Task: Skip the pictures and return every entry exactly as written.

-- Exercise material follows --

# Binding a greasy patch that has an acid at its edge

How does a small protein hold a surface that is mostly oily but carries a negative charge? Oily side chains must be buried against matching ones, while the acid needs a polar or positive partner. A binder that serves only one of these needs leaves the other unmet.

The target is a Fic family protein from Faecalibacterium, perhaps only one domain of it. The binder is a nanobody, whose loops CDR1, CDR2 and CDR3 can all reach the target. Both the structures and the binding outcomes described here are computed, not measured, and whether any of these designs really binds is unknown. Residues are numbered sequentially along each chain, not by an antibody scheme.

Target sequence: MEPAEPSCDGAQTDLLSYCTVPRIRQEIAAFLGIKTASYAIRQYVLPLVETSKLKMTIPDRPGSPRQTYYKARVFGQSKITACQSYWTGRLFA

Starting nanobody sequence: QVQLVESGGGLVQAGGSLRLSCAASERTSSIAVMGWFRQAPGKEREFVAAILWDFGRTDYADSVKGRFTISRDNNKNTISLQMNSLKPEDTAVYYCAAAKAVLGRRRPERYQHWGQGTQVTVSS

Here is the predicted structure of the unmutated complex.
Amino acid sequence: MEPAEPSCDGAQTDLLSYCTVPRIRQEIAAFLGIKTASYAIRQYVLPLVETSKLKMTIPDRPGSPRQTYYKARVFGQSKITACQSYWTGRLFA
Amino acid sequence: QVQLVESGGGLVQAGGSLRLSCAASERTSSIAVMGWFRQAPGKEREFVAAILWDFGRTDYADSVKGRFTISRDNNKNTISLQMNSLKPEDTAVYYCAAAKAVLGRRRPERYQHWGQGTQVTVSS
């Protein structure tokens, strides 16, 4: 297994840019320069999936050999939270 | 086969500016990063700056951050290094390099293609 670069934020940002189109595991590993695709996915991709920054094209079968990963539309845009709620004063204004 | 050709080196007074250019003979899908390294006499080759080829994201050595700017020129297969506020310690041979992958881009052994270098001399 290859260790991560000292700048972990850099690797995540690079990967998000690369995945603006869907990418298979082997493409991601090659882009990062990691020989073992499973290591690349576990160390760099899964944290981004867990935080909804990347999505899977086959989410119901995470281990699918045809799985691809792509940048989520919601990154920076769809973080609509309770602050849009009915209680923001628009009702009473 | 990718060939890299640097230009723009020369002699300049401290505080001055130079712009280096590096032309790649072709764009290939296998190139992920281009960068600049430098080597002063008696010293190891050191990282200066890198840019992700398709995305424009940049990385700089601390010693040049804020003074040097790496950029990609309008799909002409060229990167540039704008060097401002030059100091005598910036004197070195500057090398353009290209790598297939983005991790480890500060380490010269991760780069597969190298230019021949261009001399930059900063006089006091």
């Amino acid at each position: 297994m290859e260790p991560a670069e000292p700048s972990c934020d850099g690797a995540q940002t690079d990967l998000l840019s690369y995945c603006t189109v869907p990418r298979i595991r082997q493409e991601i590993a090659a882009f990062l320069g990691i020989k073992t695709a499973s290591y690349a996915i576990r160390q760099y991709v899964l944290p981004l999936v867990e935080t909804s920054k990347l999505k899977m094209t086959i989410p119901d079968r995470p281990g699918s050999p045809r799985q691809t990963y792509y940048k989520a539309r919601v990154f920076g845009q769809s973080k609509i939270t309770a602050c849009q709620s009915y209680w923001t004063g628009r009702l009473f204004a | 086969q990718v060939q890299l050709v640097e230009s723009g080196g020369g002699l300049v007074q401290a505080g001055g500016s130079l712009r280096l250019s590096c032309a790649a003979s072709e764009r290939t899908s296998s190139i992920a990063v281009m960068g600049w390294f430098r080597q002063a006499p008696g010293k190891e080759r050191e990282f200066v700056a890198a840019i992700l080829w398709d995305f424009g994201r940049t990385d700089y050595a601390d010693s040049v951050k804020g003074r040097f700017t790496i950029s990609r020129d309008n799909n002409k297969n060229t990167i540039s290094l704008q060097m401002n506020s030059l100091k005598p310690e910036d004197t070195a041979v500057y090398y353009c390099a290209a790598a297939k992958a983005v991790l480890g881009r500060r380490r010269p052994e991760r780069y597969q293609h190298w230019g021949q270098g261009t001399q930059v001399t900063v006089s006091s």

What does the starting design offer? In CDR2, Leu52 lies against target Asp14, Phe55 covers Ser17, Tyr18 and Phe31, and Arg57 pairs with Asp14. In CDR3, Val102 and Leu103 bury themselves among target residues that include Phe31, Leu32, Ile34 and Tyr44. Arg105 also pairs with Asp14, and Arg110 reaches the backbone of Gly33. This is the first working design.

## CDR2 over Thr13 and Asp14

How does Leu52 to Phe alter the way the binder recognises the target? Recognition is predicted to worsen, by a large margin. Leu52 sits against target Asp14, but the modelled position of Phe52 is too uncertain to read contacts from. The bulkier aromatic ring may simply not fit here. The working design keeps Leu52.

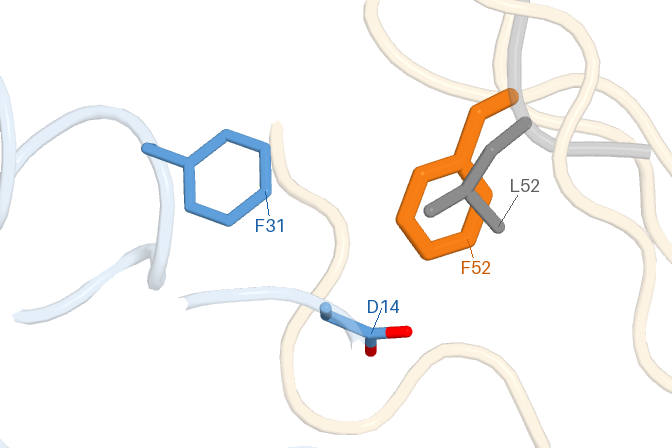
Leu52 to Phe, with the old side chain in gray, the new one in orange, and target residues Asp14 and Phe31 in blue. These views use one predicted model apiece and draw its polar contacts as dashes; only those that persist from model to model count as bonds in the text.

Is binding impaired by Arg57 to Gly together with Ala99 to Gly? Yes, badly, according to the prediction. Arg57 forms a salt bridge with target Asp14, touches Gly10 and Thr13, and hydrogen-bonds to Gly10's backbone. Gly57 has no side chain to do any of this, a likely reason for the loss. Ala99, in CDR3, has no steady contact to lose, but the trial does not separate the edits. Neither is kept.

-- Exercise material concluded --

Answer for this exercise:
# Binding a greasy patch that has an acid at its edge

How does a small protein hold a surface that is mostly oily but carries a negative charge? Oily side chains must be buried against matching ones, while the acid needs a polar or positive partner. A binder that serves only one of these needs leaves the other unmet.

The target is a Fic family protein from Faecalibacterium, perhaps only one domain of it. The binder is a nanobody, whose loops CDR1, CDR2 and CDR3 can all reach the target. Both the structures and the binding outcomes described here are computed, not measured, and whether any of these designs really binds is unknown. Residues are numbered sequentially along each chain, not by an antibody scheme.

Target sequence: MEPAEPSCDGAQTDLLSYCTVPRIRQEIAAFLGIKTASYAIRQYVLPLVETSKLKMTIPDRPGSPRQTYYKARVFGQSKITACQSYWTGRLFA

Starting nanobody sequence: QVQLVESGGGLVQAGGSLRLSCAASERTSSIAVMGWFRQAPGKEREFVAAILWDFGRTDYADSVKGRFTISRDNNKNTISLQMNSLKPEDTAVYYCAAAKAVLGRRRPERYQHWGQGTQVTVSS

Here is the predicted structure of the unmutated complex.
Amino acid sequence: MEPAEPSCDGAQTDLLSYCTVPRIRQEIAAFLGIKTASYAIRQYVLPLVETSKLKMTIPDRPGSPRQTYYKARVFGQSKITACQSYWTGRLFA
Amino acid sequence: QVQLVESGGGLVQAGGSLRLSCAASERTSSIAVMGWFRQAPGKEREFVAAILWDFGRTDYADSVKGRFTISRDNNKNTISLQMNSLKPEDTAVYYCAAAKAVLGRRRPERYQHWGQGTQVTVSS
């Protein structure tokens, strides 16, 4: 297994840019320069999936050999939270 | 086969500016990063700056951050290094390099293609 670069934020940002189109595991590993695709996915991709920054094209079968990963539309845009709620004063204004 | 050709080196007074250019003979899908390294006499080759080829994201050595700017020129297969506020310690041979992958881009052994270098001399 290859260790991560000292700048972990850099690797995540690079990967998000690369995945603006869907990418298979082997493409991601090659882009990062990691020989073992499973290591690349576990160390760099899964944290981004867990935080909804990347999505899977086959989410119901995470281990699918045809799985691809792509940048989520919601990154920076769809973080609509309770602050849009009915209680923001628009009702009473 | 990718060939890299640097230009723009020369002699300049401290505080001055130079712009280096590096032309790649072709764009290939296998190139992920281009960068600049430098080597002063008696010293190891050191990282200066890198840019992700398709995305424009940049990385700089601390010693040049804020003074040097790496950029990609309008799909002409060229990167540039704008060097401002030059100091005598910036004197070195500057090398353009290209790598297939983005991790480890500060380490010269991760780069597969190298230019021949261009001399930059900063006089006091």
């Amino acid at each position: 297994m290859e260790p991560a670069e000292p700048s972990c934020d850099g690797a995540q940002t690079d990967l998000l840019s690369y995945c603006t189109v869907p990418r298979i595991r082997q493409e991601i590993a090659a882009f990062l320069g990691i020989k073992t695709a499973s290591y690349a996915i576990r160390q760099y991709v899964l944290p981004l999936v867990e935080t909804s920054k990347l999505k899977m094209t086959i989410p119901d079968r995470p281990g699918s050999p045809r799985q691809t990963y792509y940048k989520a539309r919601v990154f920076g845009q769809s973080k609509i939270t309770a602050c849009q709620s009915y209680w923001t004063g628009r009702l009473f204004a | 086969q990718v060939q890299l050709v640097e230009s723009g080196g020369g002699l300049v007074q401290a505080g001055g500016s130079l712009r280096l250019s590096c032309a790649a003979s072709e764009r290939t899908s296998s190139i992920a990063v281009m960068g600049w390294f430098r080597q002063a006499p008696g010293k190891e080759r050191e990282f200066v700056a890198a840019i992700l080829w398709d995305f424009g994201r940049t990385d700089y050595a601390d010693s040049v951050k804020g003074r040097f700017t790496i950029s990609r020129d309008n799909n002409k297969n060229t990167i540039s290094l704008q060097m401002n506020s030059l100091k005598p310690e910036d004197t070195a041979v500057y090398y353009c390099a290209a790598a297939k992958a983005v991790l480890g881009r500060r380490r010269p052994e991760r780069y597969q293609h190298w230019g021949q270098g261009t001399q930059v001399t900063v006089s006091s």

What does the starting design offer? In CDR2, Leu52 lies against target Asp14, Phe55 covers Ser17, Tyr18 and Phe31, and Arg57 pairs with Asp14. In CDR3, Val102 and Leu103 bury themselves among target residues that include Phe31, Leu32, Ile34 and Tyr44. Arg105 also pairs with Asp14, and Arg110 reaches the backbone of Gly33. This is the first working design.

## CDR2 over Thr13 and Asp14

How does Leu52 to Phe alter the way the binder recognises the target? Recognition is predicted to worsen, by a large margin. Leu52 sits against target Asp14, but the modelled position of Phe52 is too uncertain to read contacts from. The bulkier aromatic ring may simply not fit here. The working design keeps Leu52.

Leu52 to Phe, with the old side chain in gray, the new one in orange, and target residues Asp14 and Phe31 in blue. These views use one predicted model apiece and draw its polar contacts as dashes; only those that persist from model to model count as bonds in the text.

Is binding impaired by Arg57 to Gly together with Ala99 to Gly? Yes, badly, according to the prediction. Arg57 forms a salt bridge with target Asp14, touches Gly10 and Thr13, and hydrogen-bonds to Gly10's backbone. Gly57 has no side chain to do any of this, a likely reason for the loss. Ala99, in CDR3, has no steady contact to lose, but the trial does not separate the edits. Neither is kept.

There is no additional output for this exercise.